Return each line of the records below in which the string "from" turns up.

*** Data for this task Section Begins ***

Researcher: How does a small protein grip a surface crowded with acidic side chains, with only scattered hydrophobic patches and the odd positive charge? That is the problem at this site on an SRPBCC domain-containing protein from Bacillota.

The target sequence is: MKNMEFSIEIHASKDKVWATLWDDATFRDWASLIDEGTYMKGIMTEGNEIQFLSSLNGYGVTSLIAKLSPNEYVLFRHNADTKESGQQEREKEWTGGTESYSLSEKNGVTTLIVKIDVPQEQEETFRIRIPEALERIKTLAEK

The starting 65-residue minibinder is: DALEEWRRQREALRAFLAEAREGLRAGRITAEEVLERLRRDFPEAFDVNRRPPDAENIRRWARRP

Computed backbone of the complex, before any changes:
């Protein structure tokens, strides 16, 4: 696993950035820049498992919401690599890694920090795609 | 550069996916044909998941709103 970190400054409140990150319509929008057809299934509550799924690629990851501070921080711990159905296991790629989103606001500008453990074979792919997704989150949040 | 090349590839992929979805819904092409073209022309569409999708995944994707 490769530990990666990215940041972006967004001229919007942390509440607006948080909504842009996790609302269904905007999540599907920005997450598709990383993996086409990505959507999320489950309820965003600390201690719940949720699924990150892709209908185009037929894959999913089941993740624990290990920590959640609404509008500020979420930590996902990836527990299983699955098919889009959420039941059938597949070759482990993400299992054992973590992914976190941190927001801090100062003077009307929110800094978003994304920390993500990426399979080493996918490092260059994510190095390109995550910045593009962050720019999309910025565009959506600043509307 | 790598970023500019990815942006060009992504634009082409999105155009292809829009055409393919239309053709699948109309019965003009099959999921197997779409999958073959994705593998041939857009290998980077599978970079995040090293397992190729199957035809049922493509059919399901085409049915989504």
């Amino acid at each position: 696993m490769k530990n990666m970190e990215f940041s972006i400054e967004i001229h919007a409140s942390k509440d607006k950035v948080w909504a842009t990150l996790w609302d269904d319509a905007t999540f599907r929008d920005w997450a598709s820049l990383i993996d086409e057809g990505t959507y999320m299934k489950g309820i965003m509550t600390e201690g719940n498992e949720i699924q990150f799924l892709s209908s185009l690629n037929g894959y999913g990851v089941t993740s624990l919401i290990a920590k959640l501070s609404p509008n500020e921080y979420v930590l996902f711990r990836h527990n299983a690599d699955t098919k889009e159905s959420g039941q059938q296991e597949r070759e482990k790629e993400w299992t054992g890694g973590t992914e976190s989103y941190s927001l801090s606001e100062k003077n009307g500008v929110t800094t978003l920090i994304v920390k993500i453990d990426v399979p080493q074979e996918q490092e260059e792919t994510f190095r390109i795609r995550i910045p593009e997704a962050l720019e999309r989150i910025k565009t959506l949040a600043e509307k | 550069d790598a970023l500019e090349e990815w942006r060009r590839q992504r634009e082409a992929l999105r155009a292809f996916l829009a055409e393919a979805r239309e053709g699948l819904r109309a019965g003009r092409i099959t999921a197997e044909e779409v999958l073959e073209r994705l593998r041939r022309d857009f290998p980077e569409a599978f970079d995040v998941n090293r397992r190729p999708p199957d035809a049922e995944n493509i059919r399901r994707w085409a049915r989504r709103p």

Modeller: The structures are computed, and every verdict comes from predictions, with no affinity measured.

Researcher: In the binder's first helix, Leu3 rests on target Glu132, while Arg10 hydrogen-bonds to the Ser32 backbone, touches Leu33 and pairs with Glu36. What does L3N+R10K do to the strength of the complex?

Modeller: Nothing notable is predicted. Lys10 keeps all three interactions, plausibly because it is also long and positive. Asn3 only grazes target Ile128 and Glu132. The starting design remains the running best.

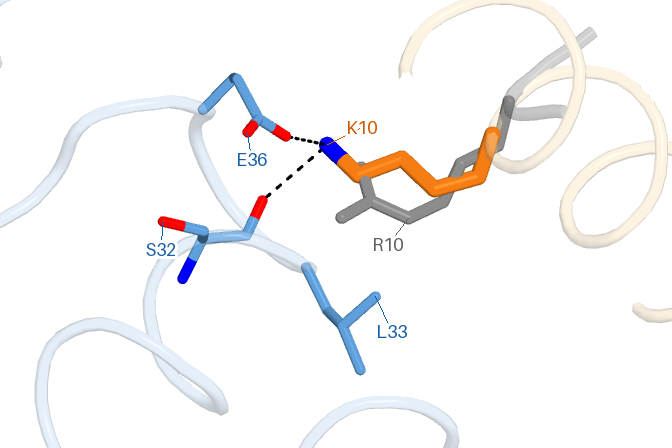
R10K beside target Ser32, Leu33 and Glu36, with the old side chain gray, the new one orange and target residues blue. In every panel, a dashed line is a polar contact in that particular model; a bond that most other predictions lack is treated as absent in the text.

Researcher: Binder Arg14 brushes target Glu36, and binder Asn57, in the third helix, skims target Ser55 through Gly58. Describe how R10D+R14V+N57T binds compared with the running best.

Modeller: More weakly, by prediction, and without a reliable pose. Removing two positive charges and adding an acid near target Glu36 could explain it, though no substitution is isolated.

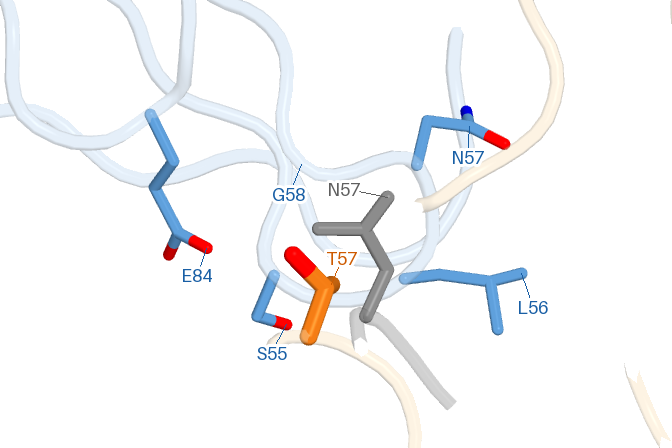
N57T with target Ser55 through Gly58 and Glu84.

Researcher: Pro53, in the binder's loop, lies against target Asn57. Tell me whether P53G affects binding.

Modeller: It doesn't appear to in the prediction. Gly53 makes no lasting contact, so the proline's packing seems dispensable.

*** Data for this task Section Ends ***

→ **The answer**
Researcher: How does a small protein grip a surface crowded with acidic side chains, with only scattered hydrophobic patches and the odd positive charge? That is the problem at this site on an SRPBCC domain-containing protein from Bacillota.
Modeller: The structures are computed, and every verdict comes from predictions, with no affinity measured.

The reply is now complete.